Spray Drying of Amorphous Dispersions

Spray drying is a key process for manufacturing amorphous dispersions because of its breadth of applicability. The wide range of potential atomization techniques and controllable drying kinetics enables amorphous spray-dried dispersions (SDDs) to be produced from a wide variety of active pharmaceutical ingredients (APIs). Moreover, spray drying is a continuous, efficient, and well-characterized process that can be easily scaled up from development to pilot to production scale. The use of spray drying for pharmaceutical applications is important because amorphous dispersions are key delivery technologies for increasing the solubility of BCS Class II and IV drugs, which represent more than 50% of the compounds in pharmaceutical company pipelines.

Bend Research, a leader in the production of amorphous dispersions for pharmaceutical applications, has devoted a substantial amount of work to the application of fundamental engineering principles to the spray drying of amorphous dispersions.
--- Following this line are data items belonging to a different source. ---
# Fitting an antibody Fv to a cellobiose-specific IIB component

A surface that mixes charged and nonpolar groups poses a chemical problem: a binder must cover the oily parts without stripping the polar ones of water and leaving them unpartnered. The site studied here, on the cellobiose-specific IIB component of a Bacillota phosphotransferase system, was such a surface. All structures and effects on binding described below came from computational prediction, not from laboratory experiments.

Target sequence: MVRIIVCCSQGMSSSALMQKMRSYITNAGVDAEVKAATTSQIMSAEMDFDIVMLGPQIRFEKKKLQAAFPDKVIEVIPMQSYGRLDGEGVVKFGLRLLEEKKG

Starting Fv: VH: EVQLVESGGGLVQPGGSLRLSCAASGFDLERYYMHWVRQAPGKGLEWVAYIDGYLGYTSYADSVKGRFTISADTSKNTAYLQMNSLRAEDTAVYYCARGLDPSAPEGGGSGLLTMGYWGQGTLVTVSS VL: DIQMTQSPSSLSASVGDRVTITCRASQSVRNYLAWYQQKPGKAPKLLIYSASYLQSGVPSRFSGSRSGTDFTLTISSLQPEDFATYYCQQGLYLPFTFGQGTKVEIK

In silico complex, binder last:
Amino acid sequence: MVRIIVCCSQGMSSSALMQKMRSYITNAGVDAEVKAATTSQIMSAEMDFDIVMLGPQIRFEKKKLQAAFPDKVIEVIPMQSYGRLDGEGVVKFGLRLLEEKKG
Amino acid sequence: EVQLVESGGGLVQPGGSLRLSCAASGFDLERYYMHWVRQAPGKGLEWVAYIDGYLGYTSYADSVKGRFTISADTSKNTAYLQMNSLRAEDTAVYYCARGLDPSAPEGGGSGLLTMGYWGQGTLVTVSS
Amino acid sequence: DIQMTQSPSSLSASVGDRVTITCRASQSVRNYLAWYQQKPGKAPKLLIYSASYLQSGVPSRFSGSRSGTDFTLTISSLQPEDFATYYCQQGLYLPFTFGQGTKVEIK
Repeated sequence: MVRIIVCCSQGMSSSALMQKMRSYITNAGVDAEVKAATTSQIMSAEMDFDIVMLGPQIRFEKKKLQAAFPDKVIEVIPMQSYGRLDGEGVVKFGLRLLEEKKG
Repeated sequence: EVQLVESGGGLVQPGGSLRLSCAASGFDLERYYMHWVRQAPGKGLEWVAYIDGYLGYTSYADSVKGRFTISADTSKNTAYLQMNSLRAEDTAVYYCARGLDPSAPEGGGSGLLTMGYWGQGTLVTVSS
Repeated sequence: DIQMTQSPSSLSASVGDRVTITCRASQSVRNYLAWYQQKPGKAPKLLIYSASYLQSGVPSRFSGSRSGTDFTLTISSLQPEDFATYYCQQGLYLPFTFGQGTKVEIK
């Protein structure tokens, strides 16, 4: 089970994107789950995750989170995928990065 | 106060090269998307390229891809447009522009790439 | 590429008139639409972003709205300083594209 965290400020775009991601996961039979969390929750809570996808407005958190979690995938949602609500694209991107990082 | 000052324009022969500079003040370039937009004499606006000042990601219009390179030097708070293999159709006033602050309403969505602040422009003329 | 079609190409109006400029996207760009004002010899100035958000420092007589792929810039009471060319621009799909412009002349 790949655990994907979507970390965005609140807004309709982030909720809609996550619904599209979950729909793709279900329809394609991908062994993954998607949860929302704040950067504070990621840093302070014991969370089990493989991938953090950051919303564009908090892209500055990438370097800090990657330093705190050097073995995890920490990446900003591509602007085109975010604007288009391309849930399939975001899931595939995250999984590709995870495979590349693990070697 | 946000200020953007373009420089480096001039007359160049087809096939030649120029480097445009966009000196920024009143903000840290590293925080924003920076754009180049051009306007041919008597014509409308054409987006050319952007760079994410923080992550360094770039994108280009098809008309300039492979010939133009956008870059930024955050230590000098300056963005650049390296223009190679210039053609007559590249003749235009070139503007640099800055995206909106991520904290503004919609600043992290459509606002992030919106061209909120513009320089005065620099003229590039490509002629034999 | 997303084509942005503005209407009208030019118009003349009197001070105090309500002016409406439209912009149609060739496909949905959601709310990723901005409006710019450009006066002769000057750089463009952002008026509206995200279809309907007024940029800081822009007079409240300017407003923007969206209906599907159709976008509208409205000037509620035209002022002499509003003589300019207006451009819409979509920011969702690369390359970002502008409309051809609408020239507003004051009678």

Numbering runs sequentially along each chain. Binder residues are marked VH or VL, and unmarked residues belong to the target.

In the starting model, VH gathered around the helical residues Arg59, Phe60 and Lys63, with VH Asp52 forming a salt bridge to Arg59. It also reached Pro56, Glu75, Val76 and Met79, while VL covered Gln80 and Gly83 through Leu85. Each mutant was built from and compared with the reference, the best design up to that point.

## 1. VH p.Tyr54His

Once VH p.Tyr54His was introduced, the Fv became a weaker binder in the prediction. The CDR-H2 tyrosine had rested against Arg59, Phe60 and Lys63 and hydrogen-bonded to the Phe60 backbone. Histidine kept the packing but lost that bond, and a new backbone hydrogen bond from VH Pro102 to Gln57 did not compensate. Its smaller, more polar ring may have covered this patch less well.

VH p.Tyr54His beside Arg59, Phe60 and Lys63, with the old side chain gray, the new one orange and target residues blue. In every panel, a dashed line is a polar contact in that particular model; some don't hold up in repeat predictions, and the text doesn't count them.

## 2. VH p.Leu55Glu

Application of fundamental knowledge has made it possible to obtain spray-dried amorphous dispersions with the desired stability and performance attributes, smooth process scale-up, and downstream manufacturability. An overview of the process and product is shown in Figure 1.

Figure 1: Spray drying process and key amorphous dispersion attributes.

Performance

The spray drying process is amenable to the manufacture of amorphous dispersions across a wide range of API physicochemical properties. Mechanistic understanding of the dissolution mechanism is critical during formulation selection. Dissolution of the primary solid dispersion particle to free drug or high-activity drug species is necessary to enchance the bioavailability of the amorphous solid.
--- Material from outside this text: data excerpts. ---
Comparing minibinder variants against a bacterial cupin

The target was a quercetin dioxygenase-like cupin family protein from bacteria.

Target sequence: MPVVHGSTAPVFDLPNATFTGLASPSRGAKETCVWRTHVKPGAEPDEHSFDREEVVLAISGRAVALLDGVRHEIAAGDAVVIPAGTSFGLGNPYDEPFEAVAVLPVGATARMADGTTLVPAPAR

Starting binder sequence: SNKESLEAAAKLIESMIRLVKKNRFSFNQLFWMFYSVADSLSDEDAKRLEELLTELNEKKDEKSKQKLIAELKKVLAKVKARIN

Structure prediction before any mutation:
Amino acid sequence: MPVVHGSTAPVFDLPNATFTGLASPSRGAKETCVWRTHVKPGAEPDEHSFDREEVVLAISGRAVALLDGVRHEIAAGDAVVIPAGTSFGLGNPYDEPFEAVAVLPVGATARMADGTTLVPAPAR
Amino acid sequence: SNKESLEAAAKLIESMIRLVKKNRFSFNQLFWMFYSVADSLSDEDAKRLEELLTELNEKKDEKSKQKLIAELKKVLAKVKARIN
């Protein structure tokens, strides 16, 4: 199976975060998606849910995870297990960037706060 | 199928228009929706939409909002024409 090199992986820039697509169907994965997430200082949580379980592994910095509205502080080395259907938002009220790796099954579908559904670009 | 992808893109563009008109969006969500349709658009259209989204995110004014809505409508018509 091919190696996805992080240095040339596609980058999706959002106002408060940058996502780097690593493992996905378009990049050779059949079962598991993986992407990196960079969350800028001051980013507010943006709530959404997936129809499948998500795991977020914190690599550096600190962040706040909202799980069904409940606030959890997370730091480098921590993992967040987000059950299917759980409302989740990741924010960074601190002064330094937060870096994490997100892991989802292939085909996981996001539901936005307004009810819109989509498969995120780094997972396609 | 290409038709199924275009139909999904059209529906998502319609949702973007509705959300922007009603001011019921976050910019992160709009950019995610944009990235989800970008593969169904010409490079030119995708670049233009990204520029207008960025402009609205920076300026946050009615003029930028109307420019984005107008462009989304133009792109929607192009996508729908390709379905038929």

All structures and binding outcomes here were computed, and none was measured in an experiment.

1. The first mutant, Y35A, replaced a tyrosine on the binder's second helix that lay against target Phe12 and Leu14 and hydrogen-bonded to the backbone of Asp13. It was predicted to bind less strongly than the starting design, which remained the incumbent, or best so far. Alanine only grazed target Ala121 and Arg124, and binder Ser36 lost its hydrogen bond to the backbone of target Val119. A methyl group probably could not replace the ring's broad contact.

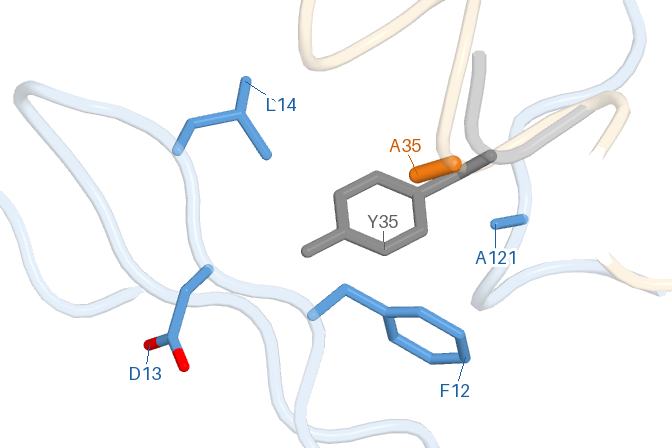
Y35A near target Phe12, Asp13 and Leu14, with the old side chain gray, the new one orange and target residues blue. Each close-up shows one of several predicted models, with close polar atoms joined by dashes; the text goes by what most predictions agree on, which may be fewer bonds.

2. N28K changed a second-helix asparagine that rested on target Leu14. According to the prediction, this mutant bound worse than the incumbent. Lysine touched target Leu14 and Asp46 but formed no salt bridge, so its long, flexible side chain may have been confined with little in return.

To increase the efficiency and robustness of formulation selection, "guidance maps" are used that account for key API properties related to physical stability and performance. Drug loading and polymer selection can be efficiently optimized to achieve the desired performance attributes of the dispersion (1). The process space is then selected to provide a robust manufacturing window.

Stability

Physical stability during spray drying is maintained through the rapid drying kinetics of high-surface-area droplets. Rapid quenching of droplets to achieve a low mobility state, facilitated by use of a high-T_g polymer, is critical to achieving an amorphous dispersion. Atomization and drying conditions are both optimized to ensure a reproducible, robust process that achieves a molecular dispersion and promotes physical stability during in-process hold times.

Manufacture

The spray drying process is broadly applicable to a large number of APIs and formulation approaches. Multiple spray solvents can be successfully used, simplifying the formulation of many drug and polymer combinations.
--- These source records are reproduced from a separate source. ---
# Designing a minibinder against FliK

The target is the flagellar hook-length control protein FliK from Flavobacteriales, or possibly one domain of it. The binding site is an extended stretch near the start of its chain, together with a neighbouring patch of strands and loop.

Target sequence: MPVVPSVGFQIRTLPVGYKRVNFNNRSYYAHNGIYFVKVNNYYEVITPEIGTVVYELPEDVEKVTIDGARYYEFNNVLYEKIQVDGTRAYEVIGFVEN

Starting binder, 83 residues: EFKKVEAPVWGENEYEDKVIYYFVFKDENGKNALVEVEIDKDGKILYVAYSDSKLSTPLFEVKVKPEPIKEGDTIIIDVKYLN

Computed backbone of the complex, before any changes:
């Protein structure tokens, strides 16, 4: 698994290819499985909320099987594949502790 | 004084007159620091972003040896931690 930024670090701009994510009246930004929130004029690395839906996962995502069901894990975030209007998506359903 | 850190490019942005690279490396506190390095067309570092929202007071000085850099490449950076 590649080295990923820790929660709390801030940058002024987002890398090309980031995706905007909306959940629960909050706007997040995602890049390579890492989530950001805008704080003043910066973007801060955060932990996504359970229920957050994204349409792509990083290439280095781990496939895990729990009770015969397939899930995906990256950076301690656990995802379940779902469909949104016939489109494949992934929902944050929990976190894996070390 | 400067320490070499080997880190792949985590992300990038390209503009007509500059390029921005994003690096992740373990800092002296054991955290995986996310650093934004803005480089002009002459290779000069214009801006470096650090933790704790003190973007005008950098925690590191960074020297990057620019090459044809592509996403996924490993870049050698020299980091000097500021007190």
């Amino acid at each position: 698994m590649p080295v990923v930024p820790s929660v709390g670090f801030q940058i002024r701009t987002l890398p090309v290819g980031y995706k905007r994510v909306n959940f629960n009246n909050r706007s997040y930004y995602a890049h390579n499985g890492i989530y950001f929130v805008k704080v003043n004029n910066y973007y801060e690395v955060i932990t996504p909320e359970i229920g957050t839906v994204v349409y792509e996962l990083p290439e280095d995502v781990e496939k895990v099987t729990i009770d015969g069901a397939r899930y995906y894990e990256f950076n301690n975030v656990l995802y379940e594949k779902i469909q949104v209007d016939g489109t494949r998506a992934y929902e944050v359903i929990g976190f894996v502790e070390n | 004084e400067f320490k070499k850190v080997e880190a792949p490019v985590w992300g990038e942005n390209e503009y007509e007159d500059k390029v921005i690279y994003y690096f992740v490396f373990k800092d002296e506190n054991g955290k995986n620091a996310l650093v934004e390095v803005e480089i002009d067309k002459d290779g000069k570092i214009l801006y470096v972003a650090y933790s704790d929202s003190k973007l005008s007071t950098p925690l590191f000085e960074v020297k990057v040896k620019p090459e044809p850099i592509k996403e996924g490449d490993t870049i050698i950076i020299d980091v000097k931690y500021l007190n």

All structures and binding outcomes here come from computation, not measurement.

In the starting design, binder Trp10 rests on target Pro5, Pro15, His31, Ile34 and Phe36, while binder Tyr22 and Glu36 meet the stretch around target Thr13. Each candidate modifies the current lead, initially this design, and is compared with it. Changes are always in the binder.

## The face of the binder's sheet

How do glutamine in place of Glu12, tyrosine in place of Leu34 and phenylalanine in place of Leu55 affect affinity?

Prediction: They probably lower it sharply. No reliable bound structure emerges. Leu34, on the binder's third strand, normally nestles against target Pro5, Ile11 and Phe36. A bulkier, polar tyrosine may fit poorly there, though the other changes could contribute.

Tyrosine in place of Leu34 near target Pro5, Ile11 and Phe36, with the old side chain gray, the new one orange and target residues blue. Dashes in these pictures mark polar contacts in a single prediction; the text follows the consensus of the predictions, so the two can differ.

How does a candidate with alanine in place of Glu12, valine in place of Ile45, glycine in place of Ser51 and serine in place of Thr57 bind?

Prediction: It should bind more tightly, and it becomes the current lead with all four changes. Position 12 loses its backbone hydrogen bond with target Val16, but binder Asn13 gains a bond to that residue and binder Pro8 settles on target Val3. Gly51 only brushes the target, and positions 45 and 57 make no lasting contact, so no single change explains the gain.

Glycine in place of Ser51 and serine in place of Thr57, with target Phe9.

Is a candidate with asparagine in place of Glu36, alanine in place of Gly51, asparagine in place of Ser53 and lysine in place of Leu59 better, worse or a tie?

Figure 2: Overview of droplet-to-particle history.

Fundamental understanding of the spray drying process requires definition of a control volume to identify the key physical situation. Mapping the process from droplet formation to particle formation, as shown in Figure 2, is critical to accurate prediction of the impact of process variables on final particle attributes. By matching the conditions encountered during the droplet-to-particle history, the critical-to-quality product attributes can be achieved, independent of process scale.

Figure 3: Process development flowchart.

A rational flowchart methodology based on this fundamental knowledge can be applied to optimize the spray drying process, focusing on two core processes: atomization and drying (see Figure 3) (2).

Numerous atomization techniques can be employed to manufacture specific particles sizes for applications such as oral solubilization (10 to 100 µm) and engineered particles for inhalation (1 to 5 µm). Engineering correlations are combined with an experimental approach. Experiments are conducted to select target droplet-size distributions through changes in atomizer geometry and operating conditions to achieve the target operating ranges and final particle size.

Drying conditions are selected based on physical-stability constraints and the desired morphology or density of particles. Process parameters are correlated to particle attributes, serving as a basis for scale-up.

Conclusions

Use of engineering fundamentals in the spray drying process for amorphous dispersions allows understanding of key process parameters and their impact on performance, manufacture, and stability. The process is easily scaled and is applicable to with a wide variety of APIs.

References

1. D.T. Friesen et al., Mol. Pharm. 5 (6), 903–1144 (2008).

2. D.E. Dobry et al., J. Pharm. Innov. 4 (3), 133–142 (2009).